A local developer was green-lighted to proceed with a 20-home development on Enumclaw’s west side, adding a second phase to the Meadow Park subdivision along 244th Avenue Southeast.

A local developer was green-lighted to proceed with a 20-home development on Enumclaw’s west side, adding a second phase to the Meadow Park subdivision along 244th Avenue Southeast.

The formal go-ahead came during the Oct. 23 meeting of the Enumclaw City Council.

The applicant, Carl Sanders, had received final approval earlier this year for Phase I, which called for turning almost 10 vacant acres of land into 24 homesites. The 20 lots in Phase 2 are to be spread over 5.4 acres immediately north of Phase I.

The Meadow Park development sits on the east side of 244th, directly north of Rainier Trails Park.

Council members were told that necessary utilities have been installed at the site, plans are in place for impact fees to be paid to the local fire department and school district, and a fee has been paid to the city in lieu of dedicated park space.
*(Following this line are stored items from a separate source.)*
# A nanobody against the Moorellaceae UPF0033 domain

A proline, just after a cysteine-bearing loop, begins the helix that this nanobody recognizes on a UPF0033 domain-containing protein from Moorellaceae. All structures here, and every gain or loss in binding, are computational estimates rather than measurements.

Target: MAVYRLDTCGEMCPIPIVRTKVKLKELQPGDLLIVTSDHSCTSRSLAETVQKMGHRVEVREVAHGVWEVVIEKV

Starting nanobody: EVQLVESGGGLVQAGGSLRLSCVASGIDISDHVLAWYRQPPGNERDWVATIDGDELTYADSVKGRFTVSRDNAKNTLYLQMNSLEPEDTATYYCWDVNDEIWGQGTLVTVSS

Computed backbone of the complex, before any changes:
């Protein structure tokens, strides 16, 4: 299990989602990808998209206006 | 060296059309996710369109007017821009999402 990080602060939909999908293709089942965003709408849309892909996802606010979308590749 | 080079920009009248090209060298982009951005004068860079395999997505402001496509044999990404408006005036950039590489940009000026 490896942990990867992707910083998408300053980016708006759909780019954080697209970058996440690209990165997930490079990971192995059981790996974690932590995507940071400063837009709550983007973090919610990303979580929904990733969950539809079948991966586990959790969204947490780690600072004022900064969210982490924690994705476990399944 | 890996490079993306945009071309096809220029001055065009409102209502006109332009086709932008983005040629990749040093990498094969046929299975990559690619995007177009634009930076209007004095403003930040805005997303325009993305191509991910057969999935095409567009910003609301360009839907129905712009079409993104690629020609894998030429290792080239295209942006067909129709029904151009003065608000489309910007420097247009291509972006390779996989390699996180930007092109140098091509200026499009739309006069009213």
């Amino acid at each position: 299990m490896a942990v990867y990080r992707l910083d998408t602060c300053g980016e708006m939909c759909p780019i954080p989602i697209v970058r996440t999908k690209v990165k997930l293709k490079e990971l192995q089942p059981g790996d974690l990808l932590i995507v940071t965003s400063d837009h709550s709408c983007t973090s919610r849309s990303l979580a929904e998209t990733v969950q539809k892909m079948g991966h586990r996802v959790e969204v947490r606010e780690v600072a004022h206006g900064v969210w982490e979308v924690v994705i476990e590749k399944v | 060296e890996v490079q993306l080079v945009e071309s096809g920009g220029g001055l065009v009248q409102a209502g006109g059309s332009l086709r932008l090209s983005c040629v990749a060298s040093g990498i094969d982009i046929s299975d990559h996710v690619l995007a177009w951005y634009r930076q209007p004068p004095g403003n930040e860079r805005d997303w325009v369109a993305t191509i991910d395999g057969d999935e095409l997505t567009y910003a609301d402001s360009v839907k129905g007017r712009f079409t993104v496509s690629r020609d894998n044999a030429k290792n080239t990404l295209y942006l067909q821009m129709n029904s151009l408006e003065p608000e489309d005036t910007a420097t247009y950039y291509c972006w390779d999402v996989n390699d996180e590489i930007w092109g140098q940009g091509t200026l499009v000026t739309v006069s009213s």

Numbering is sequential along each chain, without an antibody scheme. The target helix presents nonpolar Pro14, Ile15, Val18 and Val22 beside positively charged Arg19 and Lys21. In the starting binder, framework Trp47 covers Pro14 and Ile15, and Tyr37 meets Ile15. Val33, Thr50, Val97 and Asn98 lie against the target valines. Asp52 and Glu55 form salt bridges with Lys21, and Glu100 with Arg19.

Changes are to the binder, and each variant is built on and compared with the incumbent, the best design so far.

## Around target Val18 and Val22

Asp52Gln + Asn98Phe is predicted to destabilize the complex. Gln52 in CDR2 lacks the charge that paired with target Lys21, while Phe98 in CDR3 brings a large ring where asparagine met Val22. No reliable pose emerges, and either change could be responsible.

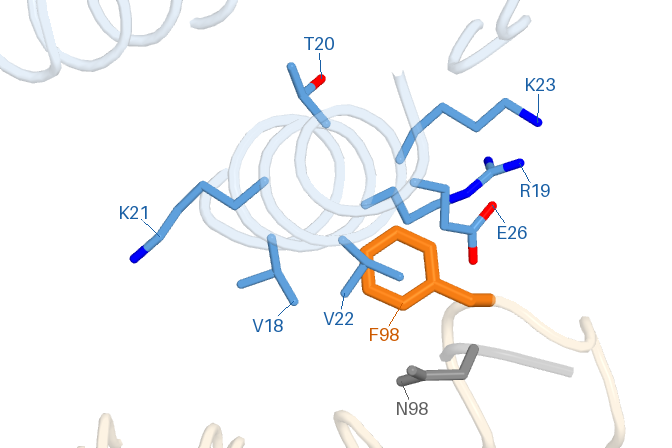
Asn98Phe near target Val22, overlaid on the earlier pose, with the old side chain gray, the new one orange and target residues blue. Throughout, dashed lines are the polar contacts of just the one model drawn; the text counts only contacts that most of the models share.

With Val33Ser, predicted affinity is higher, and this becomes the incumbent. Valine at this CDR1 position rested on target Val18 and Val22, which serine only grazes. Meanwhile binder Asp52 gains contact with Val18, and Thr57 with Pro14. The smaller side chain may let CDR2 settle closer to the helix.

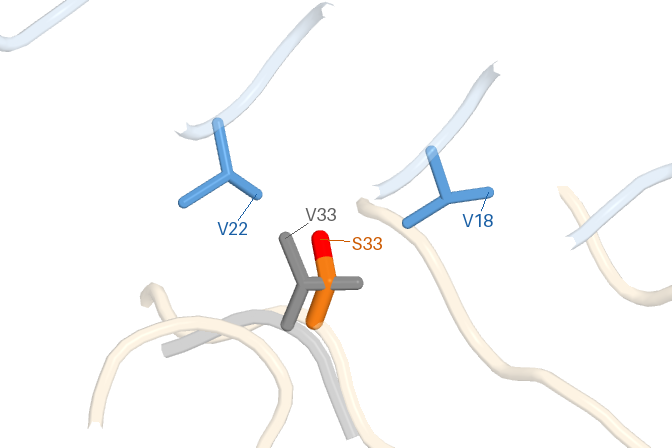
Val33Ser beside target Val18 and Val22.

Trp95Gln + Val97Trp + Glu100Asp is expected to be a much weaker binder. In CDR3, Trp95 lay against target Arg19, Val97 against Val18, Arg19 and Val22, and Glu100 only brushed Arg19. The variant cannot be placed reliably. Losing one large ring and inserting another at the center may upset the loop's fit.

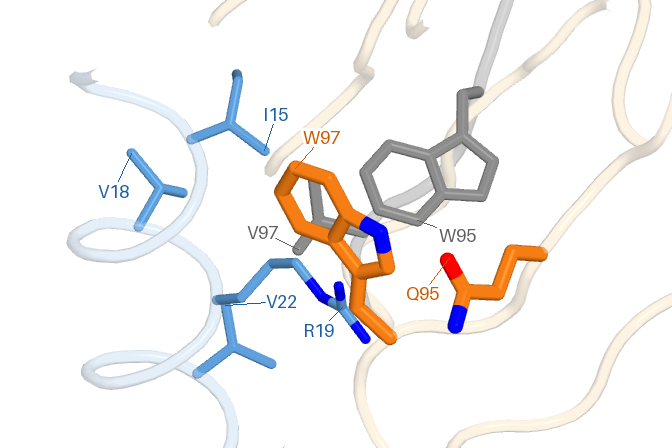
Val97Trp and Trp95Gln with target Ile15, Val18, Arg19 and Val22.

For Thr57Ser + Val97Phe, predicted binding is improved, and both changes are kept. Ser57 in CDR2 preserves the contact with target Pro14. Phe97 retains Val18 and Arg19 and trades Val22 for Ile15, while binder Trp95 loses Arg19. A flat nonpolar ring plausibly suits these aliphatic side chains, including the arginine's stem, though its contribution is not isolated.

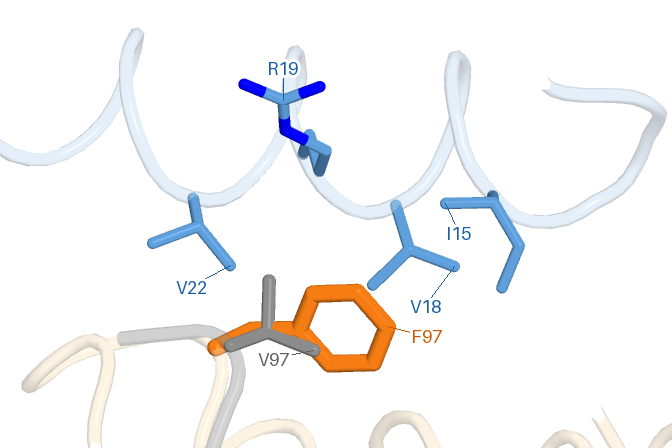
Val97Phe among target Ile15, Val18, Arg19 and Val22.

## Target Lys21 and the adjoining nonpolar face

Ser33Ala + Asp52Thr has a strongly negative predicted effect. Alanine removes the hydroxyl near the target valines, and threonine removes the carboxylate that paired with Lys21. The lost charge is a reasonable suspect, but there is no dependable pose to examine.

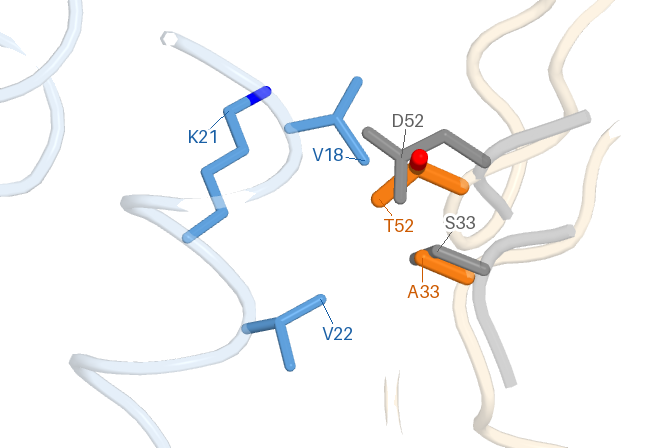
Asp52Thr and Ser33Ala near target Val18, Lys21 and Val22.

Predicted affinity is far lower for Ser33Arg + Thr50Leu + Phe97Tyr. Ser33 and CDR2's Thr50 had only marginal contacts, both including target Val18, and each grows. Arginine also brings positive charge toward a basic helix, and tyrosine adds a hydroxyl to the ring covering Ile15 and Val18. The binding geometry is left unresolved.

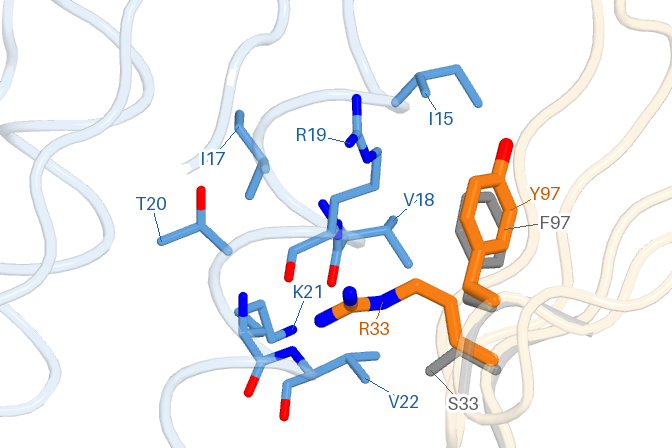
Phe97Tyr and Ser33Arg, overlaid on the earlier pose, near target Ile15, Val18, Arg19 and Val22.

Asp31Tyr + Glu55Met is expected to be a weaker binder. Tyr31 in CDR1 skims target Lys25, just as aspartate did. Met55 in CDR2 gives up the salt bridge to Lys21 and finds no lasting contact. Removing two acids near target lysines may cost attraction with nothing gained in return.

With a recommendation from city staff to move the development forward, the council voted 6-1 in favor of final plat approval, with Councilwoman Kim Lauk dissenting.

Also during their Oct. 23 session, council members declared an emergency and waived certain bidding requirements as part of an effort to quickly replace a ceiling at the city’s wastewater treatment plant.
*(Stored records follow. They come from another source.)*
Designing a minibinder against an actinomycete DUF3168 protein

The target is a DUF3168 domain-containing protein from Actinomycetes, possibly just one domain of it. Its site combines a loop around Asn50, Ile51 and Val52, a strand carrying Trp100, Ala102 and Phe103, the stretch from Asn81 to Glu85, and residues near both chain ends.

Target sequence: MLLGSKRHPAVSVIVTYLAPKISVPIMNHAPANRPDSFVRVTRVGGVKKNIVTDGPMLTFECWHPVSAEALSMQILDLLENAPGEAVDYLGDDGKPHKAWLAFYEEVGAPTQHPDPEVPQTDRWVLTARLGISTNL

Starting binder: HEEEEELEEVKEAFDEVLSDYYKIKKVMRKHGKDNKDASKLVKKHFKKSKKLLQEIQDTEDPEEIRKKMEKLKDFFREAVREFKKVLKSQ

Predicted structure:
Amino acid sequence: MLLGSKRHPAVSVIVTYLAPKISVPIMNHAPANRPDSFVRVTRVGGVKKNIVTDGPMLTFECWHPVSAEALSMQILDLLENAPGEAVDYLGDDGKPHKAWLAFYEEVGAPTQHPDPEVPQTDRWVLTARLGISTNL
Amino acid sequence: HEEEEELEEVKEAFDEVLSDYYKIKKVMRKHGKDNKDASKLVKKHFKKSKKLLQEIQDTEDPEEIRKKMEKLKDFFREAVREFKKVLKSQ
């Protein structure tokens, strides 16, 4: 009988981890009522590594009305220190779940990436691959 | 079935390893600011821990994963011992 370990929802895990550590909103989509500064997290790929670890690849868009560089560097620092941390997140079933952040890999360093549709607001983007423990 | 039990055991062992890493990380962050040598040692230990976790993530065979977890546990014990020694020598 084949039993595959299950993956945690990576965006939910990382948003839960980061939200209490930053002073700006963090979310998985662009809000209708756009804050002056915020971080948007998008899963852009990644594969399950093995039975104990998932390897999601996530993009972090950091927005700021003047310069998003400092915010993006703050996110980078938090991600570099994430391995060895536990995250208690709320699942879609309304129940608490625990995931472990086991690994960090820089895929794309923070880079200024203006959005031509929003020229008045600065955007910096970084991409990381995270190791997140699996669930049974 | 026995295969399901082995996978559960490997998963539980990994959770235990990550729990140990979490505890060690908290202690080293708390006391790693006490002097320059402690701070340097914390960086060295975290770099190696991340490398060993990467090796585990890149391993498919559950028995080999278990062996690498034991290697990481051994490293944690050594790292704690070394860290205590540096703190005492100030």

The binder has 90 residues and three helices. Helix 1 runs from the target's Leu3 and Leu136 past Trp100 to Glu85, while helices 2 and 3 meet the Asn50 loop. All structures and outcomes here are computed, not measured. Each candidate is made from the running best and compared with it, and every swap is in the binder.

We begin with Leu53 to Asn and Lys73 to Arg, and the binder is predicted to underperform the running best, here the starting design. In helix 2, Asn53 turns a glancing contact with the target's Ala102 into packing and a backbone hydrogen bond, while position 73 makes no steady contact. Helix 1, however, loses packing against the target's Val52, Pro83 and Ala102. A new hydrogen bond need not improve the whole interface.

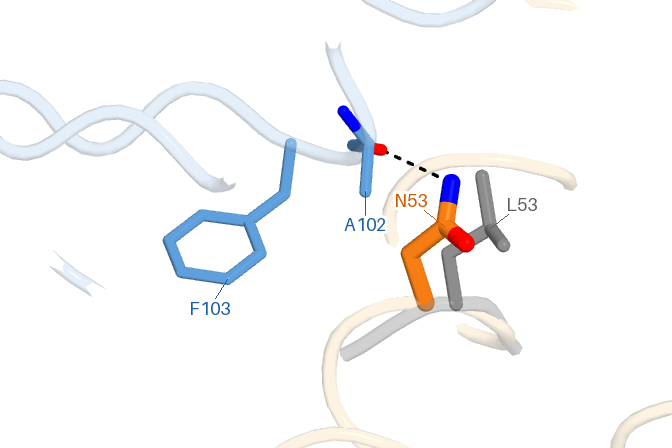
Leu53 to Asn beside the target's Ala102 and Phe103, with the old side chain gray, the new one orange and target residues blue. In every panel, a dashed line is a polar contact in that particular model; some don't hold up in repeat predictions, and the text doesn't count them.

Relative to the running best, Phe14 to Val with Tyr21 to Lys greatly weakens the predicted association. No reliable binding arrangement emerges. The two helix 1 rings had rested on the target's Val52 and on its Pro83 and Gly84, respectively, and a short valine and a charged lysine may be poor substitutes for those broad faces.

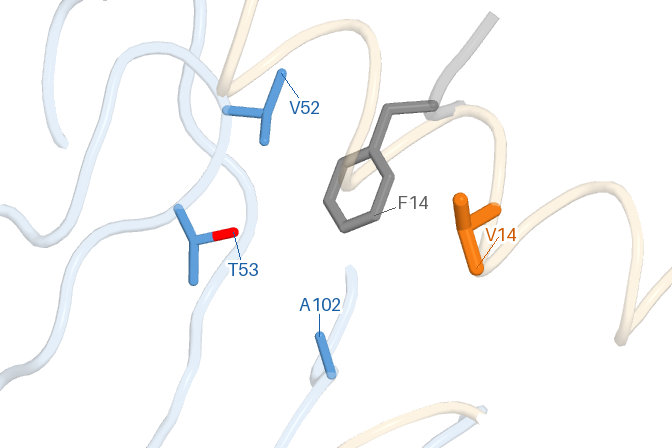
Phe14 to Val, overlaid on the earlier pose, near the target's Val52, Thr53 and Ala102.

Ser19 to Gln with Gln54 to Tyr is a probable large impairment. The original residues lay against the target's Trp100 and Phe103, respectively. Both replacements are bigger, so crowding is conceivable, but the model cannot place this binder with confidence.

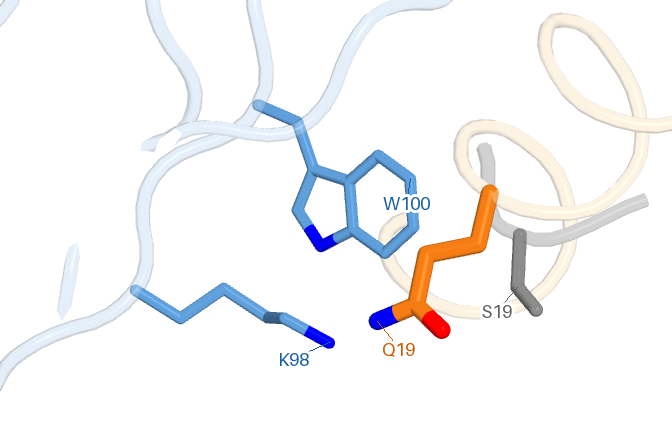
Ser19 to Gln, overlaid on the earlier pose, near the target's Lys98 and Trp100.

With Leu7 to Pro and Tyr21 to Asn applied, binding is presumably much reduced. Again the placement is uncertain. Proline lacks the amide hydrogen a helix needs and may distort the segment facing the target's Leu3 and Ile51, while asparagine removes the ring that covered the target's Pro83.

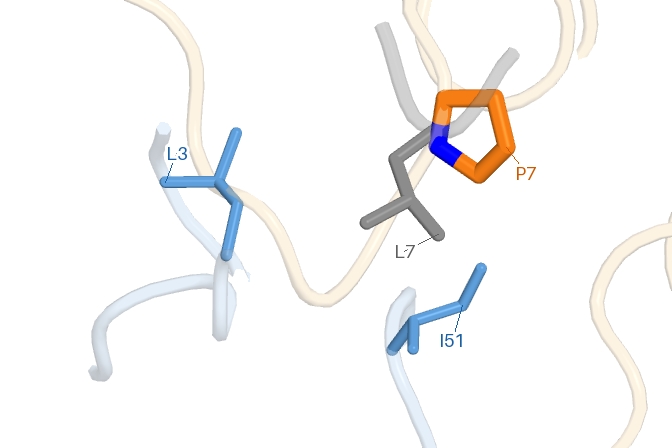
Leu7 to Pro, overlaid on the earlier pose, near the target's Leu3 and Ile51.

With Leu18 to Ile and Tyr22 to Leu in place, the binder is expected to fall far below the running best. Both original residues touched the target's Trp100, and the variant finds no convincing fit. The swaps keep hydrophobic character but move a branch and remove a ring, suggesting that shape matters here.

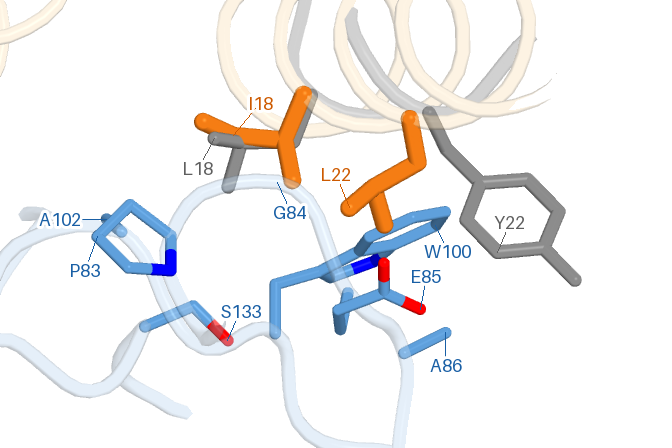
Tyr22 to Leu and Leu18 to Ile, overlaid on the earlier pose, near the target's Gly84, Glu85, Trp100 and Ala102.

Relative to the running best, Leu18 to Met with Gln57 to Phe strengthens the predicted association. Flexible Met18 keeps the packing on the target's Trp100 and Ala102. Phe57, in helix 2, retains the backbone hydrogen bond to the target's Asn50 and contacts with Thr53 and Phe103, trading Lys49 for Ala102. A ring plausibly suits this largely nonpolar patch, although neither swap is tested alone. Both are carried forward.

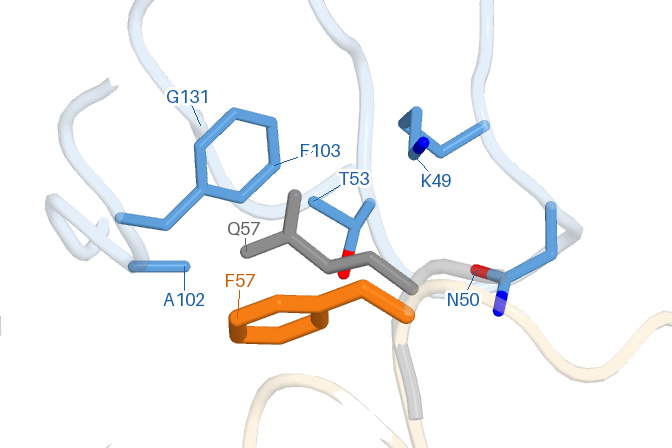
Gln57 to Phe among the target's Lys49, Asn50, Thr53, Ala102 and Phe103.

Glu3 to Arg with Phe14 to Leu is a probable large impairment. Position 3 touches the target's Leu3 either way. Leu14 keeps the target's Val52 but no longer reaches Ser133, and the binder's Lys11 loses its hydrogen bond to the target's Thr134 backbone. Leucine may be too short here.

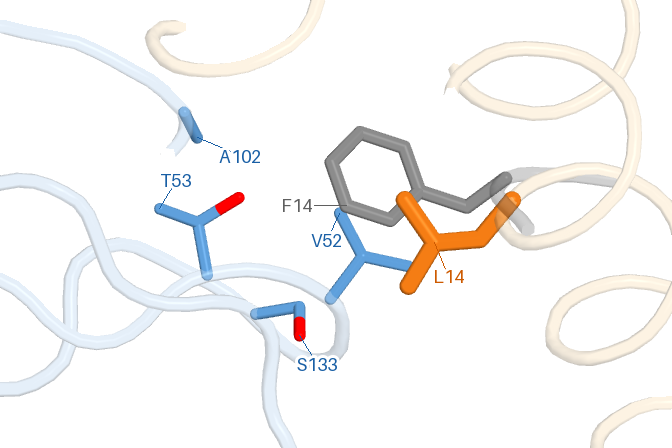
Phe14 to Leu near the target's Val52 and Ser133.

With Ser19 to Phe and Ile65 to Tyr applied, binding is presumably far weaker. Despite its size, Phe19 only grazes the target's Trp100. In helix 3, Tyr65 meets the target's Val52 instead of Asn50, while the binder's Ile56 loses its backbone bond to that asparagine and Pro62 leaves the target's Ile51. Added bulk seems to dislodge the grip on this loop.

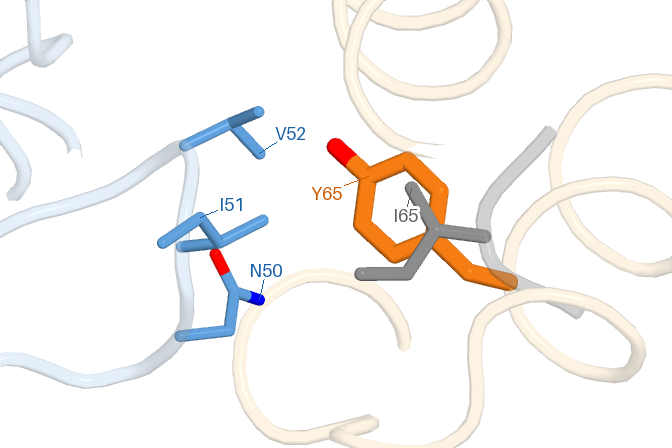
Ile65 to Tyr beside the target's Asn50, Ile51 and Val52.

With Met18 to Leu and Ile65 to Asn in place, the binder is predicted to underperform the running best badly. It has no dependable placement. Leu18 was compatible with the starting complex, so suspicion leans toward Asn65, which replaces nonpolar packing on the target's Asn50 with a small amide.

On Oct. 1, a hose failure resulted in a stream of treated water soaking the ceiling, along with insulation and a vapor barrier. City crews performed some of the clean-up work but an insurance adjuster recommended a professional contractor be brought on board to handle the rest.

Much of the urgency was due to the potential for mold developing in the working environment. By declaring an emergency, the city does not have to go through the traditional bidding process, thus saving time.

It is estimated the repair work would normally total about $30,000; however, having it done on an emergency basis could bump the cost by perhaps 30 percent, the council was told.

City Administrator Chris Searcy reported the city’s policy has a $25,000 deductible; insurance will pay the remainder of the cost.